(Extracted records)
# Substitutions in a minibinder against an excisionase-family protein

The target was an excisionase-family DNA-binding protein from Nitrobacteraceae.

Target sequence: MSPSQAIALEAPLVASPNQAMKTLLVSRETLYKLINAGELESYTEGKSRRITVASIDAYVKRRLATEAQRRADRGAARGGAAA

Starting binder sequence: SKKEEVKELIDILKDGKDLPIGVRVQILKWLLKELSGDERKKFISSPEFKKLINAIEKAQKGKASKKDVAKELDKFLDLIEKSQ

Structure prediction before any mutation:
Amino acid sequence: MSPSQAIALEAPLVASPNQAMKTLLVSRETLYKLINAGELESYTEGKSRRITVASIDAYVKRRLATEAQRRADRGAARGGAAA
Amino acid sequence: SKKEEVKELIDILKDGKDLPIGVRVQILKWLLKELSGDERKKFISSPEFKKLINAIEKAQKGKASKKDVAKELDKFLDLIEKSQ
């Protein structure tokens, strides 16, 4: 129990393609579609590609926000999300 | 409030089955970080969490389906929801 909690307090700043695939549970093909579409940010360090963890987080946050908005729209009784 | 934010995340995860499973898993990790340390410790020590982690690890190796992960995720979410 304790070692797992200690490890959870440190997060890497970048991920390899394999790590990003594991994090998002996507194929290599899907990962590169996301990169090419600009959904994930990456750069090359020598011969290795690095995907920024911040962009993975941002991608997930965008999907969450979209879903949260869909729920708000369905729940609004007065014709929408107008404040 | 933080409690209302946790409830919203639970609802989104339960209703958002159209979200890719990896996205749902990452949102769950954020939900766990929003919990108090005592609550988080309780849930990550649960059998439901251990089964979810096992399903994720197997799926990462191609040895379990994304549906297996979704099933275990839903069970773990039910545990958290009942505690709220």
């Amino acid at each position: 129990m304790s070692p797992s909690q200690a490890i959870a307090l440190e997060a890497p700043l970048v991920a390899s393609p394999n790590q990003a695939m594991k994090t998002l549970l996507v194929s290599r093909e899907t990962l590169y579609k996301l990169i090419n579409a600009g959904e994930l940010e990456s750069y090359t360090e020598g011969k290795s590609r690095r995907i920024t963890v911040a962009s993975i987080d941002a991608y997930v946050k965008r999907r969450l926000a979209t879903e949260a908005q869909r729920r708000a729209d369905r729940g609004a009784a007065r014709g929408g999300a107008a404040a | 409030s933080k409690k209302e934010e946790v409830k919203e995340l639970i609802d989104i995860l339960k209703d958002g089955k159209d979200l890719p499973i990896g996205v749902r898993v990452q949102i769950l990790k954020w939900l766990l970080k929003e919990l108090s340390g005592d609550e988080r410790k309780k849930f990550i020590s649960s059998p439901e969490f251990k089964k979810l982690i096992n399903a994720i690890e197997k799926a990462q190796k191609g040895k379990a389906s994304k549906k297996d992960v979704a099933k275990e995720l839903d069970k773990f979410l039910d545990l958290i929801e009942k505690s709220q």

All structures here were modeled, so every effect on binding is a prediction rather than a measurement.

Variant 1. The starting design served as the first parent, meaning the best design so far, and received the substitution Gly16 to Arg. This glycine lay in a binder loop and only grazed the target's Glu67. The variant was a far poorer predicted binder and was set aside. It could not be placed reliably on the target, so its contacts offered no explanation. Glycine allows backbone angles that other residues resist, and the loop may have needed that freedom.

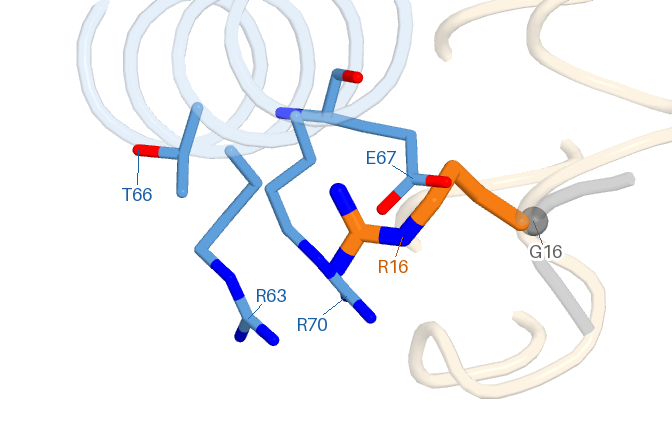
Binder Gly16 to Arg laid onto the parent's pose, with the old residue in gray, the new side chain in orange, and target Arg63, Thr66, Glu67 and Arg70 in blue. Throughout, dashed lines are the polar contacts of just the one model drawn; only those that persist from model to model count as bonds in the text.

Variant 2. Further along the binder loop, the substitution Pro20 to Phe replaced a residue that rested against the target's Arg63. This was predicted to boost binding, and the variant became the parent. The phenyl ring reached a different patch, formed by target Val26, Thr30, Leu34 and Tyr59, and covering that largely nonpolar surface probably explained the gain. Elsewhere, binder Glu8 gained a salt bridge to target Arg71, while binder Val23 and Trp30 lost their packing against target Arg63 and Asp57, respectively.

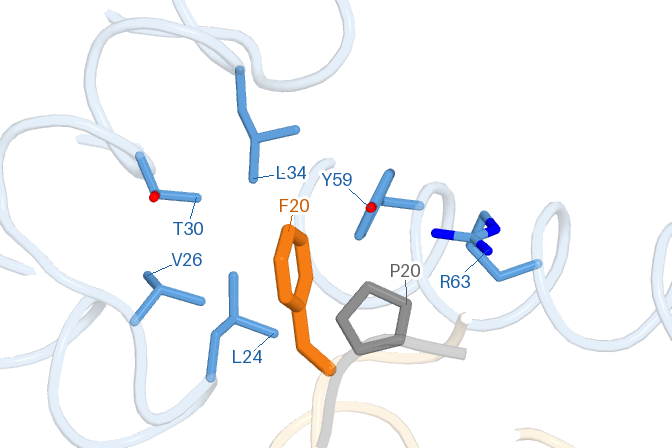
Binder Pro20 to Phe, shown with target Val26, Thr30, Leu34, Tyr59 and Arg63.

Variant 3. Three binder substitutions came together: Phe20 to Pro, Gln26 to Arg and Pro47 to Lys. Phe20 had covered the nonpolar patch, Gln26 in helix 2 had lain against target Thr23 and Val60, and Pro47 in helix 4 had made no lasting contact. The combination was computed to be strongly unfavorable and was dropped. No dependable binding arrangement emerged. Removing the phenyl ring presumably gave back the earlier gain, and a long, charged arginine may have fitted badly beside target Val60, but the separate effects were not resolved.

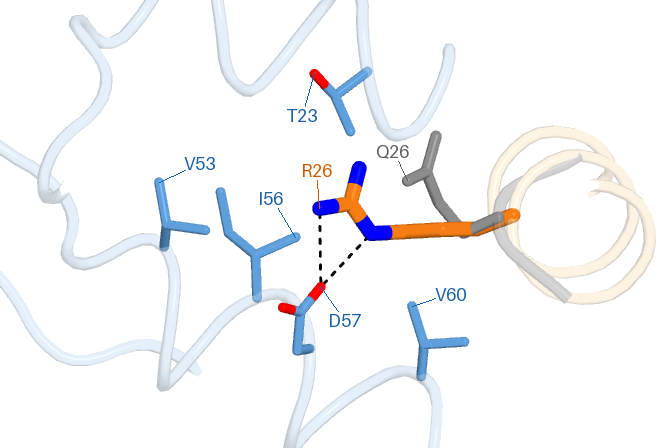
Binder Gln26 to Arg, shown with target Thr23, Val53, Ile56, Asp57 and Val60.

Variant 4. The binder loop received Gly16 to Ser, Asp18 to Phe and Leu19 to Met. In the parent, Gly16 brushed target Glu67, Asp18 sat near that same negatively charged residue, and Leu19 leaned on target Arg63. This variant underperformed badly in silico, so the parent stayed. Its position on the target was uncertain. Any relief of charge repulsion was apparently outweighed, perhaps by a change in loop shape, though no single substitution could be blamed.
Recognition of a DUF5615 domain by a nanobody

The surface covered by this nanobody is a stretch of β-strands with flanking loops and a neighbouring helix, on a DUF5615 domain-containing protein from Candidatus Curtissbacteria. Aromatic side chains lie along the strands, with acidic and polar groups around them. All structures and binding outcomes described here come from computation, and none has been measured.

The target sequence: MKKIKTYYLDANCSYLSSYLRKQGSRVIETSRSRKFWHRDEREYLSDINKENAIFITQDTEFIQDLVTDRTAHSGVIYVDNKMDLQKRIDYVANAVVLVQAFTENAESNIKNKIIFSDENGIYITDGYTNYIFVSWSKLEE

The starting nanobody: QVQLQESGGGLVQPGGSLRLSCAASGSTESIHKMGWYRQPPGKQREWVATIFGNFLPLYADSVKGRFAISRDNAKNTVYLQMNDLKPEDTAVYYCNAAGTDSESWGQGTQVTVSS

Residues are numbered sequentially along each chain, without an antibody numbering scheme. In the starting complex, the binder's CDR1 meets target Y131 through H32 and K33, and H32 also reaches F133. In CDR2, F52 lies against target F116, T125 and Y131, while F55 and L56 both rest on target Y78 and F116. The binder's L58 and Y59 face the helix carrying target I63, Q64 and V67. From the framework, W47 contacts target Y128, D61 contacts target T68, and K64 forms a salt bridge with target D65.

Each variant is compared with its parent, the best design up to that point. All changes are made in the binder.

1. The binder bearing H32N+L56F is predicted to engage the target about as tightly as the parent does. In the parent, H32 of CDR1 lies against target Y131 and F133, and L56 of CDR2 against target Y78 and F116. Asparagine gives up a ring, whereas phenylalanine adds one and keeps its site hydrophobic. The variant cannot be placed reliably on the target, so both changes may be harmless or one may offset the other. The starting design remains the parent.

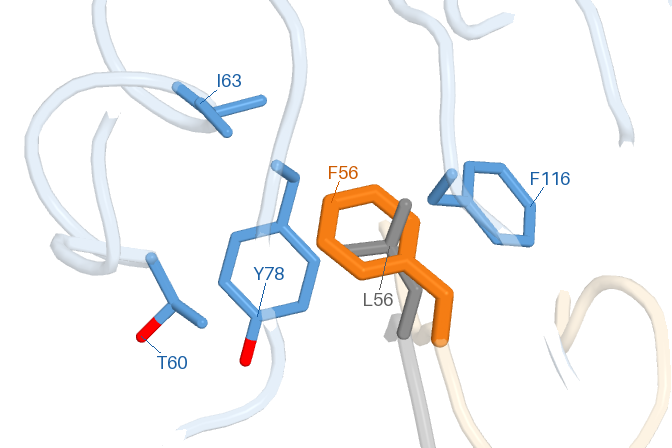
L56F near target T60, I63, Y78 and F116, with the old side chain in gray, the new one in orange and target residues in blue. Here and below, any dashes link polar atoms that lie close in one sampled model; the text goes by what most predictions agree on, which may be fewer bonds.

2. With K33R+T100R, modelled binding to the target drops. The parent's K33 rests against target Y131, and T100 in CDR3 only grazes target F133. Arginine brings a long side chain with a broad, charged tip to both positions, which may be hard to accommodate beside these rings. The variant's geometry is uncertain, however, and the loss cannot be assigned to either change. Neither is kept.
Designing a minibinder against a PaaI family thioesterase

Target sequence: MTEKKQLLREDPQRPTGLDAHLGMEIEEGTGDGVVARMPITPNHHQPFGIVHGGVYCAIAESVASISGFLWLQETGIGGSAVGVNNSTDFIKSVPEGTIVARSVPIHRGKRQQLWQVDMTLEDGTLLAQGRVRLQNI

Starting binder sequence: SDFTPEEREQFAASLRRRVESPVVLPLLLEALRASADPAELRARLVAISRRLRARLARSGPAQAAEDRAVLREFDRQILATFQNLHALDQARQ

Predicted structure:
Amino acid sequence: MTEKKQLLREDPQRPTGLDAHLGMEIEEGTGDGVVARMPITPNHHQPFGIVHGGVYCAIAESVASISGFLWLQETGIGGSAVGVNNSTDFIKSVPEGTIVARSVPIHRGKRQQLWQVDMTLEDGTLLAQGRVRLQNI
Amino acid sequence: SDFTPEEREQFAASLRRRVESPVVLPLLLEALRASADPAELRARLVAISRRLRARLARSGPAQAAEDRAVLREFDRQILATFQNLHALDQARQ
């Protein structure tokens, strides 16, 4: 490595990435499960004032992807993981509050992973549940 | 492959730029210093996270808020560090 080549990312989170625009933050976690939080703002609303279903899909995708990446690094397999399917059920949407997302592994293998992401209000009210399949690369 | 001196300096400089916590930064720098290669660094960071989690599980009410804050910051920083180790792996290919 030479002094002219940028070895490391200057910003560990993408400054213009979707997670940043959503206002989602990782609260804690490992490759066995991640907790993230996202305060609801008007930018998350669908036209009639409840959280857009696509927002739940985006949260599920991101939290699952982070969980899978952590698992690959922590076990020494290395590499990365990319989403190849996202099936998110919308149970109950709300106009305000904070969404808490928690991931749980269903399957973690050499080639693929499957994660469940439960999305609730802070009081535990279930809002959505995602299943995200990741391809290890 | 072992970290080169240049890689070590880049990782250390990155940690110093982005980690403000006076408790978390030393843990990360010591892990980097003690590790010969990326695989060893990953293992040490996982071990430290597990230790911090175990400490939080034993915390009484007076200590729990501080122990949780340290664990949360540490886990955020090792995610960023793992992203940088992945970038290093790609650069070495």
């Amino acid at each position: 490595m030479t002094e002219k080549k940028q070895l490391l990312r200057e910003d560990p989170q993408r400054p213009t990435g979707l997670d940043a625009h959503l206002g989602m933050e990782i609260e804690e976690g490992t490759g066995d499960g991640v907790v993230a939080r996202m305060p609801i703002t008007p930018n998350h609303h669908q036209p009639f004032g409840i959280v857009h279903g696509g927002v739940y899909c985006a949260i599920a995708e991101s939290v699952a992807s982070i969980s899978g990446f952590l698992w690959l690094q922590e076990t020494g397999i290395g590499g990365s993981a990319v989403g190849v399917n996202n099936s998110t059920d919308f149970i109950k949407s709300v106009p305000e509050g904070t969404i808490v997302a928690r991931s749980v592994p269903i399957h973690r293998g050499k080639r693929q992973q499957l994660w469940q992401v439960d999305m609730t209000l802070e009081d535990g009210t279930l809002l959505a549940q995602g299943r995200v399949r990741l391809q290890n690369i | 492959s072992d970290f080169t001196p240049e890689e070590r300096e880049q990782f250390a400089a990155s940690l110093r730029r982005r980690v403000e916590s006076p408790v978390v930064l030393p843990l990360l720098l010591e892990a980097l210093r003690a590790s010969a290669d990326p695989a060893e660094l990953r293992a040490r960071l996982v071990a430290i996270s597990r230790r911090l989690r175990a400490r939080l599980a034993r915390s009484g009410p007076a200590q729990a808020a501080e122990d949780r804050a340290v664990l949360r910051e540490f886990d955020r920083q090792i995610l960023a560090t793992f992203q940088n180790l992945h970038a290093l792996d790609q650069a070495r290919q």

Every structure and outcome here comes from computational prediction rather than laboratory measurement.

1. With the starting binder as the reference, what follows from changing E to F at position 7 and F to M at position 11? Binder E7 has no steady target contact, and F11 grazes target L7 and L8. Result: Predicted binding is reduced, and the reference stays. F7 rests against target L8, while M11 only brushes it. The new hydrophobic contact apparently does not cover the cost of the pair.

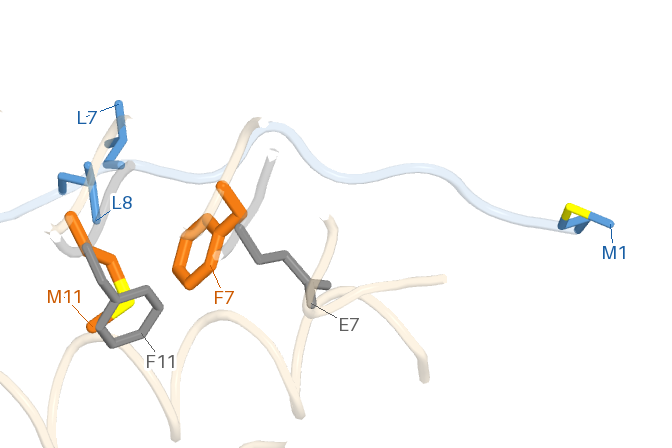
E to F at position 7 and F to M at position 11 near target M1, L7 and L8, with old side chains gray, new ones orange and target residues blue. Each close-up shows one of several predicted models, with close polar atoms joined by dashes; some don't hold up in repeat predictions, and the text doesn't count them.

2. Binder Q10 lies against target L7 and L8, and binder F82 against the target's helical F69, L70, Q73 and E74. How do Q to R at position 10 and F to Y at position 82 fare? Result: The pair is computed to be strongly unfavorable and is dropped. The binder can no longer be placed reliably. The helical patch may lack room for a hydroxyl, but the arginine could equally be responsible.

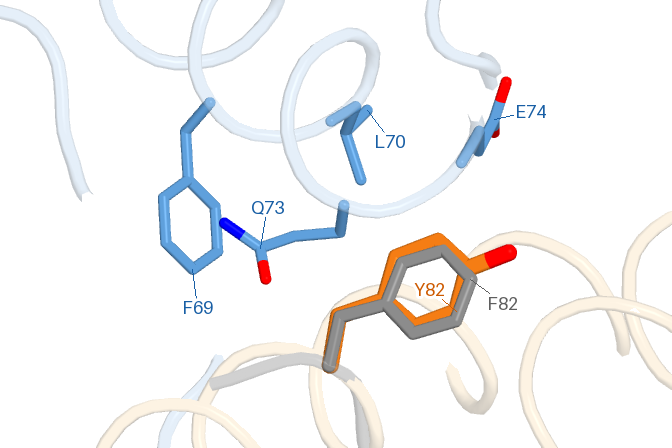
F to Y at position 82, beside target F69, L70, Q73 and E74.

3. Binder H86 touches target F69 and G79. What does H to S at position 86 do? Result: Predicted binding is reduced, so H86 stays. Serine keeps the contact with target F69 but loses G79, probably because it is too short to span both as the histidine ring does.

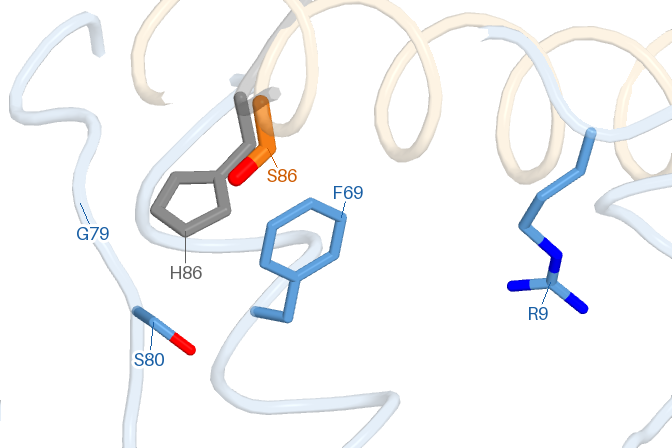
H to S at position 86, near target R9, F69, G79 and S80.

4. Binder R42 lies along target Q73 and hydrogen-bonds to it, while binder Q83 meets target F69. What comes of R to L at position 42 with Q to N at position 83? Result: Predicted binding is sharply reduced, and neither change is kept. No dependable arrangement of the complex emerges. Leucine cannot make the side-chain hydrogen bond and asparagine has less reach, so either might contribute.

*Problem statement*. Transcribe the lines above exactly, beginning at the one with "Every structure and" and ending at the one with "doesn't count them.". Include both; exclude the pictures.

*Your solution*.
Every structure and outcome here comes from computational prediction rather than laboratory measurement.

1. With the starting binder as the reference, what follows from changing E to F at position 7 and F to M at position 11? Binder E7 has no steady target contact, and F11 grazes target L7 and L8. Result: Predicted binding is reduced, and the reference stays. F7 rests against target L8, while M11 only brushes it. The new hydrophobic contact apparently does not cover the cost of the pair.

E to F at position 7 and F to M at position 11 near target M1, L7 and L8, with old side chains gray, new ones orange and target residues blue. Each close-up shows one of several predicted models, with close polar atoms joined by dashes; some don't hold up in repeat predictions, and the text doesn't count them.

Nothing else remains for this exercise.